Tim was previously sales manager at leading offshore wind industry service provider CWind. Prior to that he was business development manager at Fendercare, where he played a leading role in developing the company’s activities in the renewables sector, leading to the establishment of the James Fisher Renewables division.

John Balch, executive chairman of Scour Prevention Systems, said: “We’re absolutely delighted to welcome Tim to the team. His skillset will perfectly complement the expertise of our existing team and allow us to accelerate commercial sales of our field-proven product.”

Last year the company successfully completed offshore demonstrations of their innovative scour solution on E.ON’s Scroby Sands wind farm off the Norfolk coast. Scour Prevention Mats are now endorsed by E.ON and commercially available to the global offshore market.

Tim Smith said: “I have high hopes for the future of SPSL and can’t wait to get started in my new role. I’m really excited to start working with the company at such a key stage of its development and hope to make a real impact on developing new opportunities for the company.”

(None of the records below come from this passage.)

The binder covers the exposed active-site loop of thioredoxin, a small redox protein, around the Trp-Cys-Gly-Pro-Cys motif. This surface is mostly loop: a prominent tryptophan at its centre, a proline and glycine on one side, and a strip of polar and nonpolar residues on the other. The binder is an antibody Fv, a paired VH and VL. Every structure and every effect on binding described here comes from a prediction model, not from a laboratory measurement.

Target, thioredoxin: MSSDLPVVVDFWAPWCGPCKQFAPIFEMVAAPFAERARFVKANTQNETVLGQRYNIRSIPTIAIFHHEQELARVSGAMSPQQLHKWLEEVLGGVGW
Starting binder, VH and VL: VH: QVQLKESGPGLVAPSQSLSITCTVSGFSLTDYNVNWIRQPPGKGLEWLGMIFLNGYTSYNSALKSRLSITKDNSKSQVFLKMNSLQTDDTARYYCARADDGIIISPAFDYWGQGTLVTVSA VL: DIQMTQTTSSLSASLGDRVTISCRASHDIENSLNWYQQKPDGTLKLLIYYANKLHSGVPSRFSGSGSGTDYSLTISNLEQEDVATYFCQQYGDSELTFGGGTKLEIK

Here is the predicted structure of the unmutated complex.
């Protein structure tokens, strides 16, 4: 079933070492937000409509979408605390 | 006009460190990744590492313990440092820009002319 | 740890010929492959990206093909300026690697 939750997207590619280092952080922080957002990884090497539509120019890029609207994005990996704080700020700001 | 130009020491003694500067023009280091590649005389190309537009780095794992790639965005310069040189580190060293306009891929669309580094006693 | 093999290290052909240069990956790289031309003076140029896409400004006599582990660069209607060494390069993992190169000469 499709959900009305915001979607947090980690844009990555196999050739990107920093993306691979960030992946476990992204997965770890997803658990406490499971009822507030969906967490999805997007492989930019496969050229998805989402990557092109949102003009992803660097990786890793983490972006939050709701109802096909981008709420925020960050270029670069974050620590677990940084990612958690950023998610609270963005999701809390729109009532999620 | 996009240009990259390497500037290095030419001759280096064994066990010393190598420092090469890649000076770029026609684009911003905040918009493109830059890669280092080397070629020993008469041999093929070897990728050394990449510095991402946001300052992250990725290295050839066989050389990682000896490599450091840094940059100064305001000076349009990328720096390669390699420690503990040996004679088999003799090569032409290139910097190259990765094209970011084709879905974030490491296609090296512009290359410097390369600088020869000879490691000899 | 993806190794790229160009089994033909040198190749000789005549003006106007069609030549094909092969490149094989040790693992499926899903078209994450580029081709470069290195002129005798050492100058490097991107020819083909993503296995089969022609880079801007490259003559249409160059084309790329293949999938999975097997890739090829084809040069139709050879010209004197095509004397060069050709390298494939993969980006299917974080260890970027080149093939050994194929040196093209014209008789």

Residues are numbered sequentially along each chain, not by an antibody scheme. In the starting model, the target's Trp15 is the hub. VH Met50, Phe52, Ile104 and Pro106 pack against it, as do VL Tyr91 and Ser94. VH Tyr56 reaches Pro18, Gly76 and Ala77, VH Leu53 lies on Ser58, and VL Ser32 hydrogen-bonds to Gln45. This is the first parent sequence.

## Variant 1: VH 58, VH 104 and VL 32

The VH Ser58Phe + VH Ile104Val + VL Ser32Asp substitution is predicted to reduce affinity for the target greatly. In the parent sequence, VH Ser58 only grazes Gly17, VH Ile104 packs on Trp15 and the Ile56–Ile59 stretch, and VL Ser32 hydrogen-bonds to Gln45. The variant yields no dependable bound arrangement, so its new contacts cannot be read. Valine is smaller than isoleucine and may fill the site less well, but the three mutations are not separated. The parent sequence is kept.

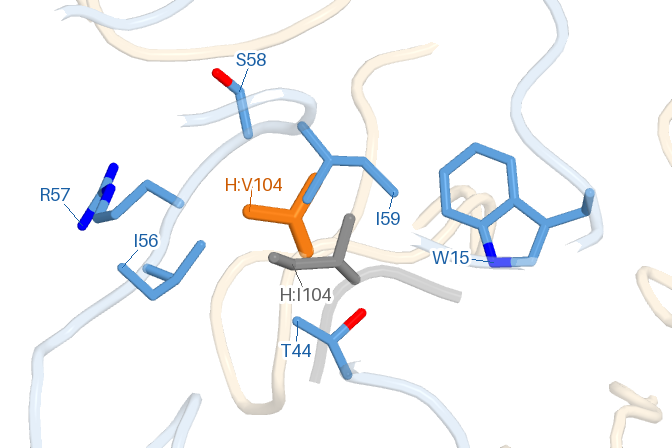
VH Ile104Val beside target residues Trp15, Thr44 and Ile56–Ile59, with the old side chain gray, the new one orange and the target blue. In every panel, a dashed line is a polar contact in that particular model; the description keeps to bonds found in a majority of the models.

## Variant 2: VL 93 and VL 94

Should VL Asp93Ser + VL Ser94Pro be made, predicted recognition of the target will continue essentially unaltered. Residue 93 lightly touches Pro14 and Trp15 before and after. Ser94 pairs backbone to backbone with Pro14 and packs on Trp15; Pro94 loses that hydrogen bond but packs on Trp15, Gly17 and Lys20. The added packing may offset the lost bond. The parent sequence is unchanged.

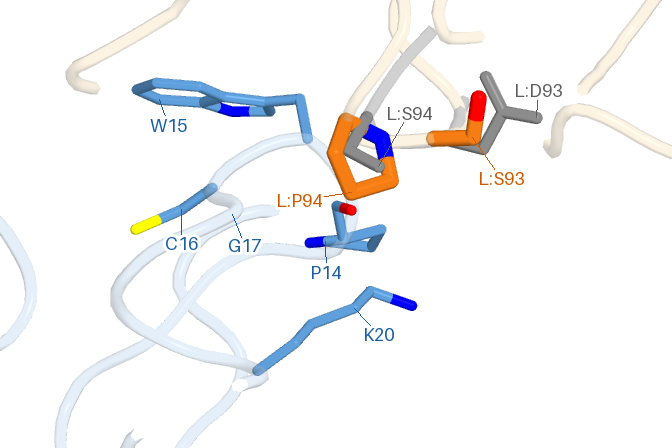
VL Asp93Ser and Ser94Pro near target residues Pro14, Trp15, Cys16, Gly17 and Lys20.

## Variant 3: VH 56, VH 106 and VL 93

Tim will represent SPSL on the company’s exhibition stand at the Southern North Sea SNS2014 conference on the March 5th and 6th at the Norfolk Showground. SNS2014 is the most important conference for the offshore energy industry in the East of England and is set to be the largest conference delivered by East of England Energy Group.

SPL, based at OrbisEnergy in Lowestoft, has developed an innovative and patented solution to remediate and eliminate scour around offshore structures and over cables, which is recognised as a significant problem within the offshore energy industry.

Scour Prevention Mats consist of a matrix of end-of-life vehicle tyres which stabilise the seabed to stop scour. Scour is caused by the flow of water speeding up around an object, causing a hole to form in the seabed around the object’s base, which gets progressively deeper. If left unchecked this can affect a structure’s integrity and damage its foundations.